All languages have words like 'this' and 'that' to distinguish between referents that are 'near' and 'far'. Languages like English or Hebrew have two of these 'demonstratives'. Languages like Spanish or Japanese use a three-word system. For instance, in Spanish, 'este' signals something close to the speaker, 'ese' signals something far from the speaker but close to the listener, and 'aquel' signals something far from both.

"The reason why we were interested in demonstratives is because of their connection to social cognition: demonstratives are used to direct the listener’s attention to a referent and establish joint attention", says MPI’s Paula Rubio-Fernández, senior investigator and co-author of the study. "Engaging in joint attention is a uniquely human capacity that links language to social cognition in communication. Because demonstratives are universal, emerged early in language evolution and are acquired early in child development, they offer an ideal test case for the interdependence between these two fundamentally human capacities".
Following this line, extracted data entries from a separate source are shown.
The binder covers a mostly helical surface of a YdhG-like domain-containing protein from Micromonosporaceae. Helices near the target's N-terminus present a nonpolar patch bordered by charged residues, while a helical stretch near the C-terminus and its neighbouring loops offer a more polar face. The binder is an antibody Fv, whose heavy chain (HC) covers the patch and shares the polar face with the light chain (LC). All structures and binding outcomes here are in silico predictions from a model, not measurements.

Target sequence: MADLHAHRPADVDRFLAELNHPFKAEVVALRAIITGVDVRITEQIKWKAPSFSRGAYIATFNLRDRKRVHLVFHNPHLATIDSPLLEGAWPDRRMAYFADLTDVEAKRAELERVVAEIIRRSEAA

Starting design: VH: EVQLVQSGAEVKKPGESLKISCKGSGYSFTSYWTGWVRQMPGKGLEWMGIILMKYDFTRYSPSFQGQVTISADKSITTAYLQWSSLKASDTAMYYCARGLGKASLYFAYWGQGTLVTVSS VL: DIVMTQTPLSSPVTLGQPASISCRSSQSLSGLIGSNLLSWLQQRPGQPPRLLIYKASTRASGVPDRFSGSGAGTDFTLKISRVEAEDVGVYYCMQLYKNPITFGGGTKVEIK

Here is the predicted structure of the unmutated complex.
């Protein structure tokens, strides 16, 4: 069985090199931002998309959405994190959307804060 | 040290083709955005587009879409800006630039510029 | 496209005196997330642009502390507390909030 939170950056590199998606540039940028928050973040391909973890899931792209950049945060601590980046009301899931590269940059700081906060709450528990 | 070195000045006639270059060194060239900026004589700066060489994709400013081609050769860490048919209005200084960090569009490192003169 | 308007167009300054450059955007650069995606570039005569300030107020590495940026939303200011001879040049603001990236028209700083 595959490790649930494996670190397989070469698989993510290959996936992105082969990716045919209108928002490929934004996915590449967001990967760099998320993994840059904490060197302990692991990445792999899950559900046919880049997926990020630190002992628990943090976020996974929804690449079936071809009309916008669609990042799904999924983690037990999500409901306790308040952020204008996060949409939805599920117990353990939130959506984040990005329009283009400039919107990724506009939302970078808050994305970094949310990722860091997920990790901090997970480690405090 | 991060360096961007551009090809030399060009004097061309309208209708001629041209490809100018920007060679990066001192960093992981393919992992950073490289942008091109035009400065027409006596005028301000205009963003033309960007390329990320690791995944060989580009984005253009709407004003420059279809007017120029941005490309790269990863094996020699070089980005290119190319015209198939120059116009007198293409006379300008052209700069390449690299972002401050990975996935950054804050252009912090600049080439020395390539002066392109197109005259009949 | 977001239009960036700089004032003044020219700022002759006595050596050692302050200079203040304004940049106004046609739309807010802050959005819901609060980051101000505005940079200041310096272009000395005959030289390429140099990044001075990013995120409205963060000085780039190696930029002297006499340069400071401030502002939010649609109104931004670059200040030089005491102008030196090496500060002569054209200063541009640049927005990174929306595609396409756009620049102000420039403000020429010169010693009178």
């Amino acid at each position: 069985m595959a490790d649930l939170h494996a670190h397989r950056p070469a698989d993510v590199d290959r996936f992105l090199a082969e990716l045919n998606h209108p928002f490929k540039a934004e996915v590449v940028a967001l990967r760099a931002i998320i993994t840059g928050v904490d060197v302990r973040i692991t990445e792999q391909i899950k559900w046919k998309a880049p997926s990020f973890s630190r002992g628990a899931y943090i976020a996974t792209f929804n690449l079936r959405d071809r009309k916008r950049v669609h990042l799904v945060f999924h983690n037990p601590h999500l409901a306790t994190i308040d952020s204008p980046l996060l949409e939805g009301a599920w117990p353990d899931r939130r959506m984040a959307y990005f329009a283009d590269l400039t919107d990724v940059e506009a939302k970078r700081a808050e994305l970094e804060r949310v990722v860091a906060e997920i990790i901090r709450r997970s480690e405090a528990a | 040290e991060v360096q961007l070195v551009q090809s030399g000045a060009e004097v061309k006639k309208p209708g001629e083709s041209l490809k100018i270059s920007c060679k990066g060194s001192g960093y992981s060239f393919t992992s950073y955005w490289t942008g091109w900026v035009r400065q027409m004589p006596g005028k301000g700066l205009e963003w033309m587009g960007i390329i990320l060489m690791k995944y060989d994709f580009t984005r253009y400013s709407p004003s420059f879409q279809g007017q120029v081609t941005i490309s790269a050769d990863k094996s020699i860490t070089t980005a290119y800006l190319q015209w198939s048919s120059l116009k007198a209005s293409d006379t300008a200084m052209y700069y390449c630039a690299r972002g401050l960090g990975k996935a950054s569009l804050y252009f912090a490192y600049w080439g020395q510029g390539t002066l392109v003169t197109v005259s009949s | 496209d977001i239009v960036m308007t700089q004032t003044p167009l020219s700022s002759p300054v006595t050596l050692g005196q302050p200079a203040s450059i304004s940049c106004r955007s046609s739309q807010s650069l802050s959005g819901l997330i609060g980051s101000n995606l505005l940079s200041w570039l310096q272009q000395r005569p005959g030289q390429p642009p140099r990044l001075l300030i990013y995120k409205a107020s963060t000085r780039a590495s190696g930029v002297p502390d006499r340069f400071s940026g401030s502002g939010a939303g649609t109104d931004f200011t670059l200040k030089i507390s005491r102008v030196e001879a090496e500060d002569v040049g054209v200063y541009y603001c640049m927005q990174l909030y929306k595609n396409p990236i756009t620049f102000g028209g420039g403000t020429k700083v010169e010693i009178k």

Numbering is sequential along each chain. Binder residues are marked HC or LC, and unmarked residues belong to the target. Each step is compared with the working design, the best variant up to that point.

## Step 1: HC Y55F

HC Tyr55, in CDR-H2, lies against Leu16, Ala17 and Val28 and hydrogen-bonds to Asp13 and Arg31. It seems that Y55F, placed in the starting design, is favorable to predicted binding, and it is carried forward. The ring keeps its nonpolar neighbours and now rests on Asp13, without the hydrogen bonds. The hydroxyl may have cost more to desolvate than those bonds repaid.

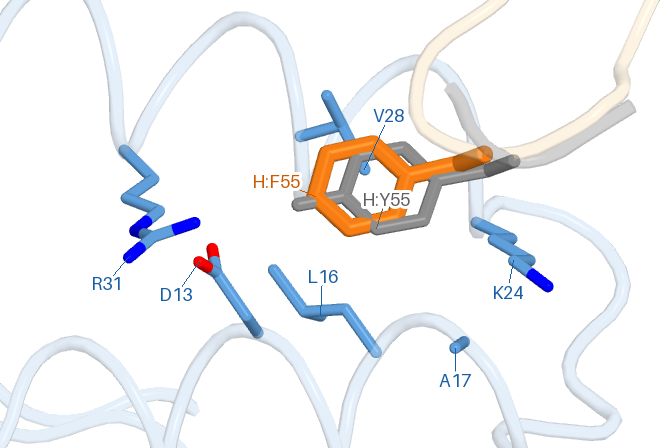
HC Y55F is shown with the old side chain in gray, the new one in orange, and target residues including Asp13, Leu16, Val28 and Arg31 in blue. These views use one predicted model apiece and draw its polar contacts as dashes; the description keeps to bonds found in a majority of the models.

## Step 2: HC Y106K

There is debate about whether directing the listener’s attention—the 'mentalistic' representation—is part of the meaning (semantics) of demonstratives, or whether it arises from general principles of social cognition (pragmatics). The researchers used computational modelling and experiments with speakers of ten different languages from eight different language groups to investigate this question.

In an online task, participants saw pictures of a 'speaker' requesting an object from a 'listener', who was standing on the other side of a long table. The participants were asked to take the role of the speaker, and select a demonstrative from their native language to request the object ("Now I need …"). In the pictures, the listener was either already looking at the intended object or looking at one of four other objects (closer or further from the target). If directing attention is part of the meaning of demonstratives, all speakers should be sensitive to a listener’s initial attention when selecting a demonstrative. However, there should also be variation across languages.

Results showed that participants were not only sensitive to the location of the target but also to the listener’s attention. As expected, the meaning of demonstratives varied within and across languages. Interestingly, speakers of languages with a three-word system used the medial word (such as Spanish 'ese') to indicate joint attention.

"Our work sheds light on the interface between social cognition and language. We show that representations of interlocutor attention are embedded into one of the most basic word classes that appear across all languages: demonstratives", concludes Rubio-Fernández. "Our work also shows through Bayesian computational modelling that this form of attention manipulation cannot be explained via pragmatic reasoning external to the linguistic system, suggesting that mentalistic representations are embedded in a universal component of language".